- _Your assignment_
Provide only the number of lines below that hold "model".

Items from a dataset
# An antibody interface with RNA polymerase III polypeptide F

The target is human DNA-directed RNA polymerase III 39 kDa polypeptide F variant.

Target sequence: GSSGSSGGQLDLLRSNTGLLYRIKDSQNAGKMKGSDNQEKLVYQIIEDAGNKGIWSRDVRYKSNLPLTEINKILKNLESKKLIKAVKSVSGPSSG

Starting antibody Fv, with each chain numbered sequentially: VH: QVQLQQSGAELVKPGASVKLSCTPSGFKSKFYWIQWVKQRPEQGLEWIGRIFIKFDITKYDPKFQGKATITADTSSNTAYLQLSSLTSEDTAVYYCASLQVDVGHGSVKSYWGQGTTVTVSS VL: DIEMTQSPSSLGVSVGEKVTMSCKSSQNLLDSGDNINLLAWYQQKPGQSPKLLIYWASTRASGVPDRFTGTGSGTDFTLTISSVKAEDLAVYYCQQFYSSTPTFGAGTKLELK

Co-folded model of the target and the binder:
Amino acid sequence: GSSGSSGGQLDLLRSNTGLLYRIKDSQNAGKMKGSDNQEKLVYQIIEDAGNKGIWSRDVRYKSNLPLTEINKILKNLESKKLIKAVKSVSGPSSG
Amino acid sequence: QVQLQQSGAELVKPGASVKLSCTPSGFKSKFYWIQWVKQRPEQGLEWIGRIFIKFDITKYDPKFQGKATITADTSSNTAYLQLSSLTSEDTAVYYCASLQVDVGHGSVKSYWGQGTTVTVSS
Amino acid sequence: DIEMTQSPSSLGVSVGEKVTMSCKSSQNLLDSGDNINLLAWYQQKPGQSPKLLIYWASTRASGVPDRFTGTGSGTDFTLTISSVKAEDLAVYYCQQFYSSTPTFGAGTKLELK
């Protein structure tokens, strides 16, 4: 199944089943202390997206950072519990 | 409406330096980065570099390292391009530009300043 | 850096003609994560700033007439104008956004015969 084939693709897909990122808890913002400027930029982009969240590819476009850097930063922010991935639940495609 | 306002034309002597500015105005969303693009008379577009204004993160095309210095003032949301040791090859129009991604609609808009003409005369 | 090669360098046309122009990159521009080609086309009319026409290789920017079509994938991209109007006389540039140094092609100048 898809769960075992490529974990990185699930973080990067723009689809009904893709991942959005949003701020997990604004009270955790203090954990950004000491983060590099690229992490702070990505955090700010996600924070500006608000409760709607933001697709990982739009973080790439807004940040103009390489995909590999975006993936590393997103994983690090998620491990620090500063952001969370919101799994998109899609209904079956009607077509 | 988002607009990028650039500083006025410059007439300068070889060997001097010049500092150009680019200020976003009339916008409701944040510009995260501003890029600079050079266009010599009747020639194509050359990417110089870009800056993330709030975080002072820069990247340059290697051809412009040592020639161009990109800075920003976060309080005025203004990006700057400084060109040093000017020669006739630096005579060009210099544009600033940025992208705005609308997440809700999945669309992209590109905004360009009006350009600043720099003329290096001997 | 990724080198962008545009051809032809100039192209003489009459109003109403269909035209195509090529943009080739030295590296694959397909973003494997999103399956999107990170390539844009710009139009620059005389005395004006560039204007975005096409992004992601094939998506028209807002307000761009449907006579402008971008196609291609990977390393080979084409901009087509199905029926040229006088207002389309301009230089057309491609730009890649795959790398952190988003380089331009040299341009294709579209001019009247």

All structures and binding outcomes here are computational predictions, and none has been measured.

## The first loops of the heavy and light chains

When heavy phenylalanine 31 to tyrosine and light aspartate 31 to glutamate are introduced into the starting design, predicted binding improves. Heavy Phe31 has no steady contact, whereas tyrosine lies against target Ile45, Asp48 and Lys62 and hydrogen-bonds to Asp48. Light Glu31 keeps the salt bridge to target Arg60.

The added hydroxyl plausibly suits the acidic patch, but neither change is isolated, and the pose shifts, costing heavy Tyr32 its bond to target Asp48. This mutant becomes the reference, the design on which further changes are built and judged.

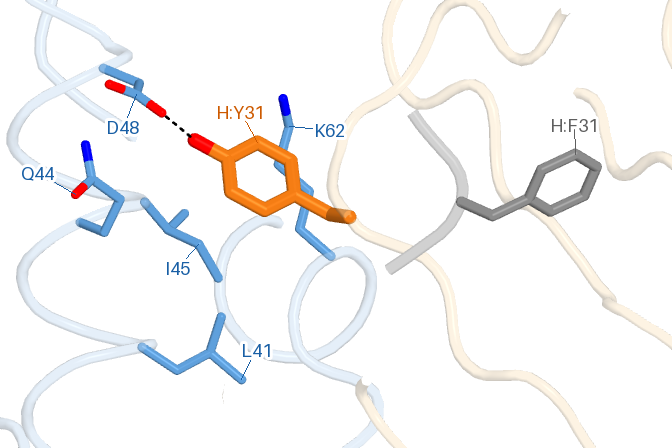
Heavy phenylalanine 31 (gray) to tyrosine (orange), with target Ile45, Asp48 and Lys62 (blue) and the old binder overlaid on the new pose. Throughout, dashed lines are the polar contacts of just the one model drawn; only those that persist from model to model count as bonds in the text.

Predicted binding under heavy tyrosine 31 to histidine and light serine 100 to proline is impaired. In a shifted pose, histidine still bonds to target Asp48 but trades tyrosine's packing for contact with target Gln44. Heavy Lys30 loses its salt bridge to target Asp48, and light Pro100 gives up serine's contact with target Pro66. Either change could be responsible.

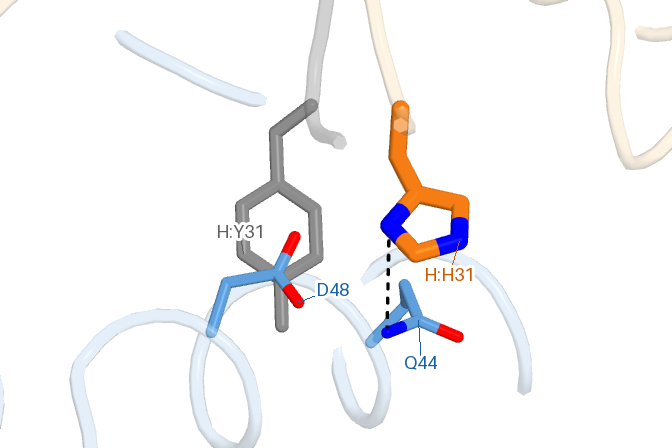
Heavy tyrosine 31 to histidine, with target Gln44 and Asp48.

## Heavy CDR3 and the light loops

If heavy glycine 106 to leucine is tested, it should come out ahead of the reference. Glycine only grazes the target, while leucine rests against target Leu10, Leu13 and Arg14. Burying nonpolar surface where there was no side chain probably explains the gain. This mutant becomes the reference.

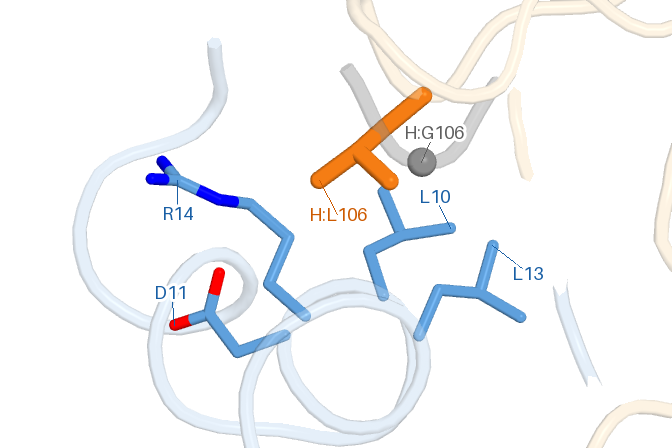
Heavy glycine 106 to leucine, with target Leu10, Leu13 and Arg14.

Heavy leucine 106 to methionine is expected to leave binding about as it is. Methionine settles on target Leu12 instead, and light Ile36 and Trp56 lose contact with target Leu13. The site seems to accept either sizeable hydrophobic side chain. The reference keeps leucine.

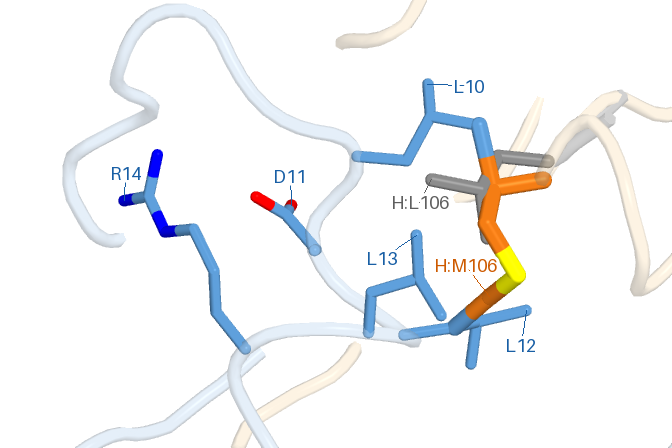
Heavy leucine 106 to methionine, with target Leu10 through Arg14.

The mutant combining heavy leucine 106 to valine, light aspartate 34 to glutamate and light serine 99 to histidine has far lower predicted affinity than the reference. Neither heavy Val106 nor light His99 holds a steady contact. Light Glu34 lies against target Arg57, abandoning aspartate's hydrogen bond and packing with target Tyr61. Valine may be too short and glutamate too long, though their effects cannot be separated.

- _Response_
2